Black-faced cormorants have very subtle sexual dimorphism, making it difficult to differentiate sexes in the field. In general, males are larger and more robust than females, who are more slender in comparison. Males also have larger bills than females, with male bills measuring greater than 77 millimeters and female bills less than 76 mm.

=== Vocalization ===
Black-faced cormorants are usually silent when away from the breeding colony. However, when they are at their nests, the male will emit a loud honk or guttural croak, and the female will hiss when approached.

== Taxonomy ==
The black-faced cormorant is one of around 40 species in the cormorant and shag family Phalacrocoracidae.

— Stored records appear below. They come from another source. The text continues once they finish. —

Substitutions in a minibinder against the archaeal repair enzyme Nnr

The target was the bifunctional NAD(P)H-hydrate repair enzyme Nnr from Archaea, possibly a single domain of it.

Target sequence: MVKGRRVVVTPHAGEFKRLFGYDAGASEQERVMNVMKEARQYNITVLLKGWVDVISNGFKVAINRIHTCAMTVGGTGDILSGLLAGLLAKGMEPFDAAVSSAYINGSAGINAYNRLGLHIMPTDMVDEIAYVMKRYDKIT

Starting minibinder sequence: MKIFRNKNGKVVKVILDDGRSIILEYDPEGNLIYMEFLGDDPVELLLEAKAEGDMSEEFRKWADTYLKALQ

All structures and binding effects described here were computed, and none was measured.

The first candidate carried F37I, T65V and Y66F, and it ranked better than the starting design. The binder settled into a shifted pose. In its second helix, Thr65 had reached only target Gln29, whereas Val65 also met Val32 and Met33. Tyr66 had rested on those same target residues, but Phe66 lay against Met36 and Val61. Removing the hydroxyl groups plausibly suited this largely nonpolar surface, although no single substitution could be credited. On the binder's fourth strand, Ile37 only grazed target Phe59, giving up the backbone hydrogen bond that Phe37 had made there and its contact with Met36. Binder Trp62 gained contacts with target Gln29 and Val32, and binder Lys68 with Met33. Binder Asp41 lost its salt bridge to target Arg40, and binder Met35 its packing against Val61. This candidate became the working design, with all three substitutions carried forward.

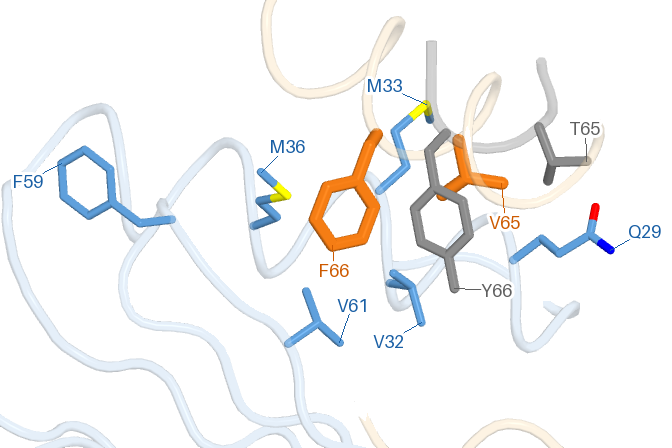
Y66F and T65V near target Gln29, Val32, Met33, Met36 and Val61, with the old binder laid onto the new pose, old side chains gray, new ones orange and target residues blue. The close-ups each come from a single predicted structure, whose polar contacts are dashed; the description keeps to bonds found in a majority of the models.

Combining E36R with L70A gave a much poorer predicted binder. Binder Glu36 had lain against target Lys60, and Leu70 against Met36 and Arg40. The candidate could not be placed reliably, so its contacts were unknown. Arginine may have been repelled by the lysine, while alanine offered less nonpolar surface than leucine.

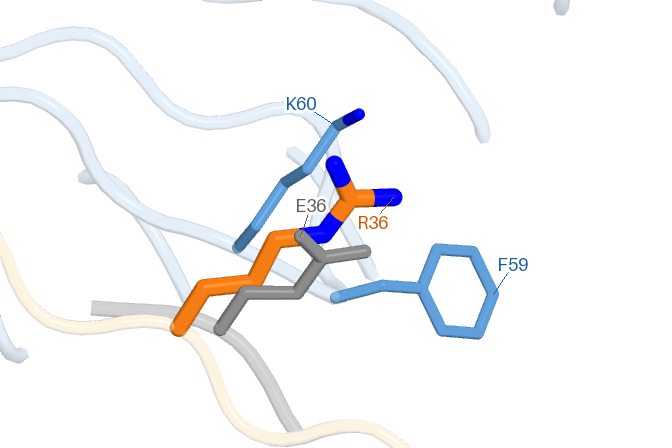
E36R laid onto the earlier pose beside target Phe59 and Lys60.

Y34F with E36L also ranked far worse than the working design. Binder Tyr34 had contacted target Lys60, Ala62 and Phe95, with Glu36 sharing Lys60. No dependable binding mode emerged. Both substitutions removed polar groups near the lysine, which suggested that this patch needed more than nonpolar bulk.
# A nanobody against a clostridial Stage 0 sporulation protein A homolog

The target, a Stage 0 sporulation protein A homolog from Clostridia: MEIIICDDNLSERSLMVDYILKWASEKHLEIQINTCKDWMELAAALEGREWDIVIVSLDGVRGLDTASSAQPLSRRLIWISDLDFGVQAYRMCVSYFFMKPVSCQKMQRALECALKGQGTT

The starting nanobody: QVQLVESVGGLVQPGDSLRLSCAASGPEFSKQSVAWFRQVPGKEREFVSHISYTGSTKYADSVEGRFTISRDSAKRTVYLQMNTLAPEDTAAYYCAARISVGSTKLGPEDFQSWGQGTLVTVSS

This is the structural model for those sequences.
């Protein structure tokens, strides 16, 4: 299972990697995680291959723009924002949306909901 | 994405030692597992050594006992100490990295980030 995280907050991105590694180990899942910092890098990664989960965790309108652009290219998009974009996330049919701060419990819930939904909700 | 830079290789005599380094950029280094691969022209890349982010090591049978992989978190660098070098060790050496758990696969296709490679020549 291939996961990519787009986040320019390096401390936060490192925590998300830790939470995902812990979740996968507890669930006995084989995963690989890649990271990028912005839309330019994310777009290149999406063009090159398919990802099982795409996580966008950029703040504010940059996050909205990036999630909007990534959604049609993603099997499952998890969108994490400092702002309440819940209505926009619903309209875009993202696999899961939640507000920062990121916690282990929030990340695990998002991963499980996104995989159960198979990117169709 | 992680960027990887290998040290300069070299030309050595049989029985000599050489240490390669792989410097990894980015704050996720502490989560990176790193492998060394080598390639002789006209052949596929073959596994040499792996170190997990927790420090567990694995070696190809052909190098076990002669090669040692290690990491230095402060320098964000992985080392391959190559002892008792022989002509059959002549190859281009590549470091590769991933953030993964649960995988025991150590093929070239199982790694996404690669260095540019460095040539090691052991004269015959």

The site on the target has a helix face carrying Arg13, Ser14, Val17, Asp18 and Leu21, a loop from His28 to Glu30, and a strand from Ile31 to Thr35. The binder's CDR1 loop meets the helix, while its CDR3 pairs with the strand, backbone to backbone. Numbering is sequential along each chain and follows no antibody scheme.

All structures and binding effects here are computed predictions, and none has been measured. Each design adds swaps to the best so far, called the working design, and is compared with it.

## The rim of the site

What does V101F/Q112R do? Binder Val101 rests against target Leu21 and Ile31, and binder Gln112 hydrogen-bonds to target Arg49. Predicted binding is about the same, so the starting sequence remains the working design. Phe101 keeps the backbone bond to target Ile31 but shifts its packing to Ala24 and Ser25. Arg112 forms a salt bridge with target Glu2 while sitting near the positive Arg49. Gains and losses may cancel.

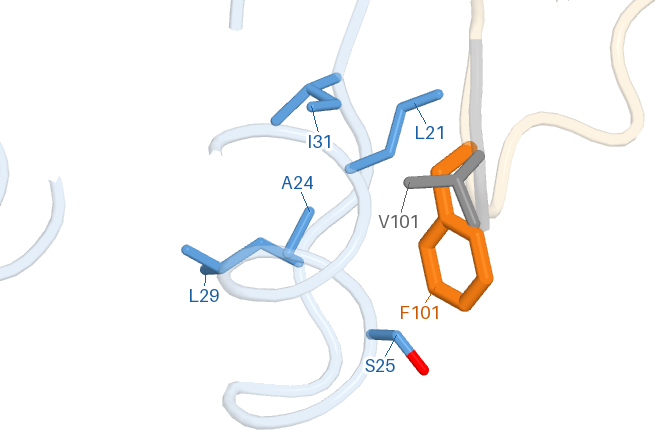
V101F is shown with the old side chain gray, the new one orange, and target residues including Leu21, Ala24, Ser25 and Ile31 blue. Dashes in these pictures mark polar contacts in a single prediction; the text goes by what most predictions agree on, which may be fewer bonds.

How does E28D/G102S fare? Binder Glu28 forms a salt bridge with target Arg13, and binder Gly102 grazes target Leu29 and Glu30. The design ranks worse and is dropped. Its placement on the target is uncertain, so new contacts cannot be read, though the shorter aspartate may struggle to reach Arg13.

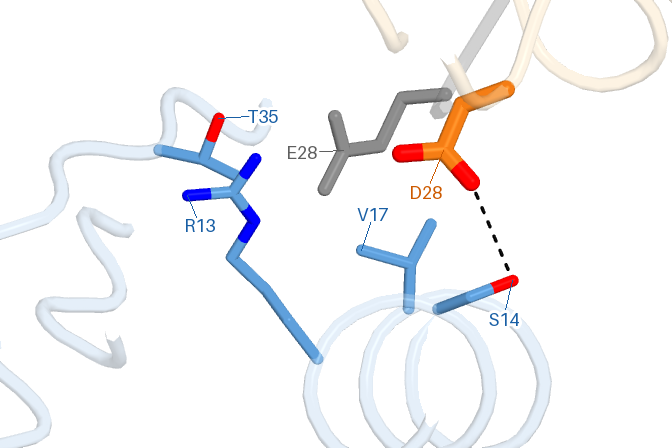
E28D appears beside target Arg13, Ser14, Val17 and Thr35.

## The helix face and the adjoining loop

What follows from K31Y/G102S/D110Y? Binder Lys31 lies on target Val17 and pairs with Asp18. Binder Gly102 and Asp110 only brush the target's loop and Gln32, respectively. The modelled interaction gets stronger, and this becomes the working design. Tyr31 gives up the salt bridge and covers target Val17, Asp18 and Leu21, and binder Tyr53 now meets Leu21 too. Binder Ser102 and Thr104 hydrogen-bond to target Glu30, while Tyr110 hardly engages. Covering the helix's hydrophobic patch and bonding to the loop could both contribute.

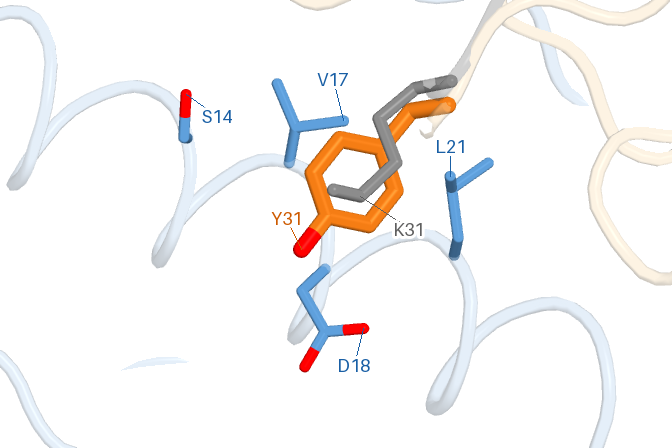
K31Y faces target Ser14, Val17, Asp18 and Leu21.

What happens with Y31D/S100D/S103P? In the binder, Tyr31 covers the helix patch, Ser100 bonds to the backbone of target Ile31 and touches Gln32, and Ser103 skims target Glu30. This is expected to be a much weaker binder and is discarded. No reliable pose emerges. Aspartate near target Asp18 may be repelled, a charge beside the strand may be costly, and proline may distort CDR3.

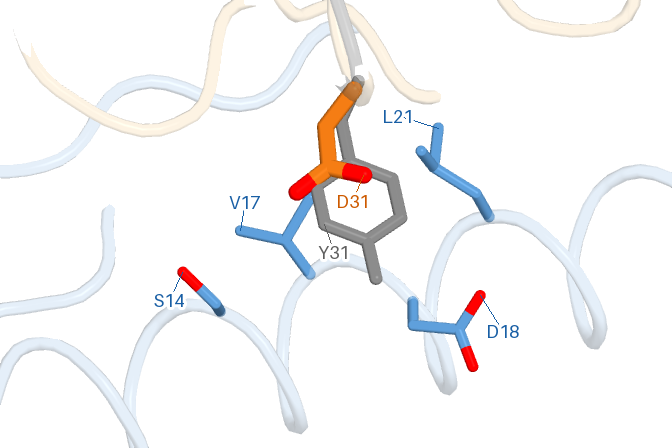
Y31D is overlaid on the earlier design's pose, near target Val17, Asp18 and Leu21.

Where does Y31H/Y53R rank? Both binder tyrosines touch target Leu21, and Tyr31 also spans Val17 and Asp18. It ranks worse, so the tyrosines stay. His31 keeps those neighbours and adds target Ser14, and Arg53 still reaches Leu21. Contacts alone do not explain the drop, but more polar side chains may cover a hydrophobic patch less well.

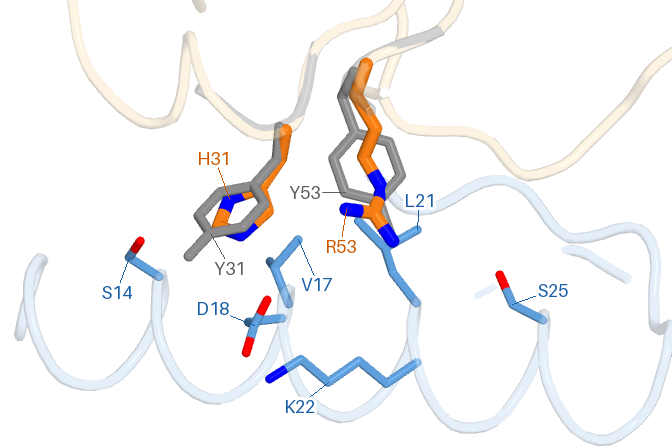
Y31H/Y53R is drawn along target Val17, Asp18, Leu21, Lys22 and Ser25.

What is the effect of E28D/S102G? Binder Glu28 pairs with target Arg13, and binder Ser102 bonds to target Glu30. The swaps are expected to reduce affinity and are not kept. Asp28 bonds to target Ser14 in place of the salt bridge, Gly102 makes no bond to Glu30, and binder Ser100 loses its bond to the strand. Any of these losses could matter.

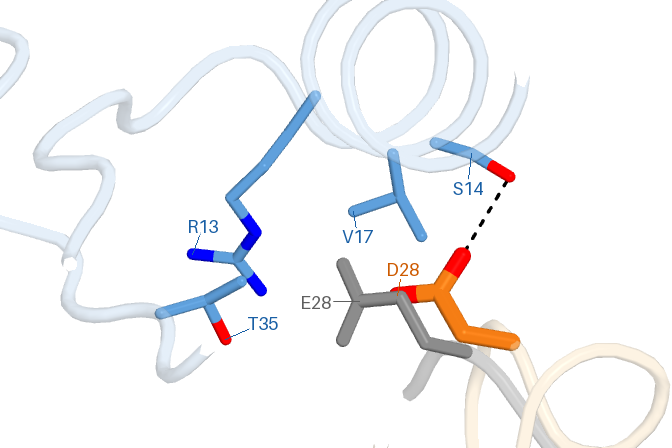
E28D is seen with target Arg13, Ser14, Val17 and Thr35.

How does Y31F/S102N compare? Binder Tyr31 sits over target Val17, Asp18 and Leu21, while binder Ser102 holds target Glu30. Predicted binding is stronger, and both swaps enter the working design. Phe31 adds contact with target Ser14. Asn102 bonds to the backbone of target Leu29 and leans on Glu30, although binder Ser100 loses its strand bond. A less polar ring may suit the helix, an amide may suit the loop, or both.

This family split off from the darter family Anhingadae over 40 million years ago, so it has a relatively independent evolutionary history. Of the suggested 7 genera in the cormorant family, the black-faced cormorant is part of the Old-Word cormorants Phalacrocorax. This genus diverged from its sister genus, the North-Pacific Cormorants Urile around 10 million years ago.

The closest related species to the black-faced cormorant is the pied cormorant P. varius.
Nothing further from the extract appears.